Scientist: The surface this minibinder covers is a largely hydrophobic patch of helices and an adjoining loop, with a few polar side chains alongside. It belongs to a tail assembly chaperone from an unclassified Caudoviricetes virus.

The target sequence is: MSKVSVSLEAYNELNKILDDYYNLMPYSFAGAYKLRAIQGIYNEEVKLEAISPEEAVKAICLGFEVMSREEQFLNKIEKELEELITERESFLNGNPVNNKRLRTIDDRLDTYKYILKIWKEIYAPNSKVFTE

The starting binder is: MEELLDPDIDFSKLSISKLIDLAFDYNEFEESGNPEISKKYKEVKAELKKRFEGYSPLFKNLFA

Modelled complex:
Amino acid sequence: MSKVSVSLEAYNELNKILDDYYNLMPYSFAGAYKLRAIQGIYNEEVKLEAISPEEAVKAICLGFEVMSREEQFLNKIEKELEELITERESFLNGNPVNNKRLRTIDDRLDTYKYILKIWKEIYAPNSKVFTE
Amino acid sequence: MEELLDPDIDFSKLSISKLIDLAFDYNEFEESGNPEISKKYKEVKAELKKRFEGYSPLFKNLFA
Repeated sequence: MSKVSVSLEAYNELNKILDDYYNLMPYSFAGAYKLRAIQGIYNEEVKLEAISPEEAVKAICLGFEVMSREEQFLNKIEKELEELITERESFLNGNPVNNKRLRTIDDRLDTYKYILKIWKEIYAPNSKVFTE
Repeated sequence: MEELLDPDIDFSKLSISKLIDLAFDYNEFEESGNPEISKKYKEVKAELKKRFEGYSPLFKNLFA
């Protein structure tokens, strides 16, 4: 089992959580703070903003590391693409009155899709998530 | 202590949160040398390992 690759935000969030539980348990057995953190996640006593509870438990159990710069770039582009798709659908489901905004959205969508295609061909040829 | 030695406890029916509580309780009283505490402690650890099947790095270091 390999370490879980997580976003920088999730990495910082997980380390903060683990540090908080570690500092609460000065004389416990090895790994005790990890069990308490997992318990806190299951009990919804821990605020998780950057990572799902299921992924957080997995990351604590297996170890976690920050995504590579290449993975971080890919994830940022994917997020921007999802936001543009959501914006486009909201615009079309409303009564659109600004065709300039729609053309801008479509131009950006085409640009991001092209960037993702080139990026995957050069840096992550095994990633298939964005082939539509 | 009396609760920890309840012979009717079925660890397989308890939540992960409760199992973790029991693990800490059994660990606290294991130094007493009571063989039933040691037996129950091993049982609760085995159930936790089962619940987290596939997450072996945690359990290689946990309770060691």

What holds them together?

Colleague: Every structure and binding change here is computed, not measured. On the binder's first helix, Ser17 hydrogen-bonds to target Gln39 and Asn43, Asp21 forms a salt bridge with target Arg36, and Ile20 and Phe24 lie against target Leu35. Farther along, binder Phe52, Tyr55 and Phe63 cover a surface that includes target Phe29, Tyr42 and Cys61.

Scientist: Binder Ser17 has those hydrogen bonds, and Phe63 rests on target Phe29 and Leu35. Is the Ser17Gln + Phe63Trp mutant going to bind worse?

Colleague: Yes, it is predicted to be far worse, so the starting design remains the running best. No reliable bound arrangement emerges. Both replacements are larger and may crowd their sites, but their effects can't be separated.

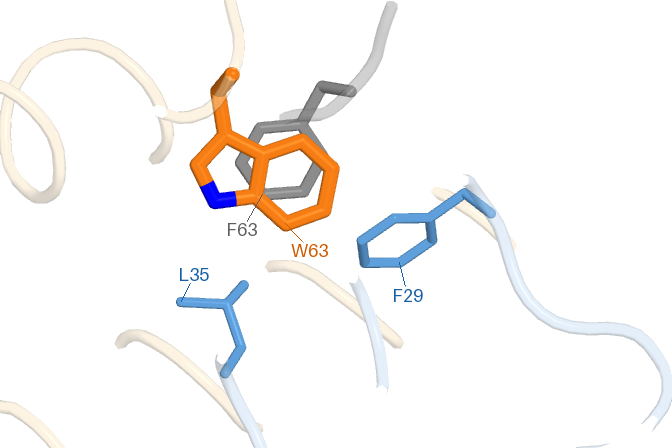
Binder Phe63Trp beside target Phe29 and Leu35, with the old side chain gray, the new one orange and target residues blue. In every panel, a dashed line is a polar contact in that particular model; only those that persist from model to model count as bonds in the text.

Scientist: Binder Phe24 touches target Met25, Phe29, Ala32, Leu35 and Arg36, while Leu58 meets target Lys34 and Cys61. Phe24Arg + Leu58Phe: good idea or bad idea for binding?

--------------------------------------------------

__Exercise prompt__: Wherever the word "that" shows up in the material, copy the line it is on.

__Exercise answer__:
Colleague: Every structure and binding change here is computed, not measured. On the binder's first helix, Ser17 hydrogen-bonds to target Gln39 and Asn43, Asp21 forms a salt bridge with target Arg36, and Ile20 and Phe24 lie against target Leu35. Farther along, binder Phe52, Tyr55 and Phe63 cover a surface that includes target Phe29, Tyr42 and Cys61.
Binder Phe63Trp beside target Phe29 and Leu35, with the old side chain gray, the new one orange and target residues blue. In every panel, a dashed line is a polar contact in that particular model; only those that persist from model to model count as bonds in the text.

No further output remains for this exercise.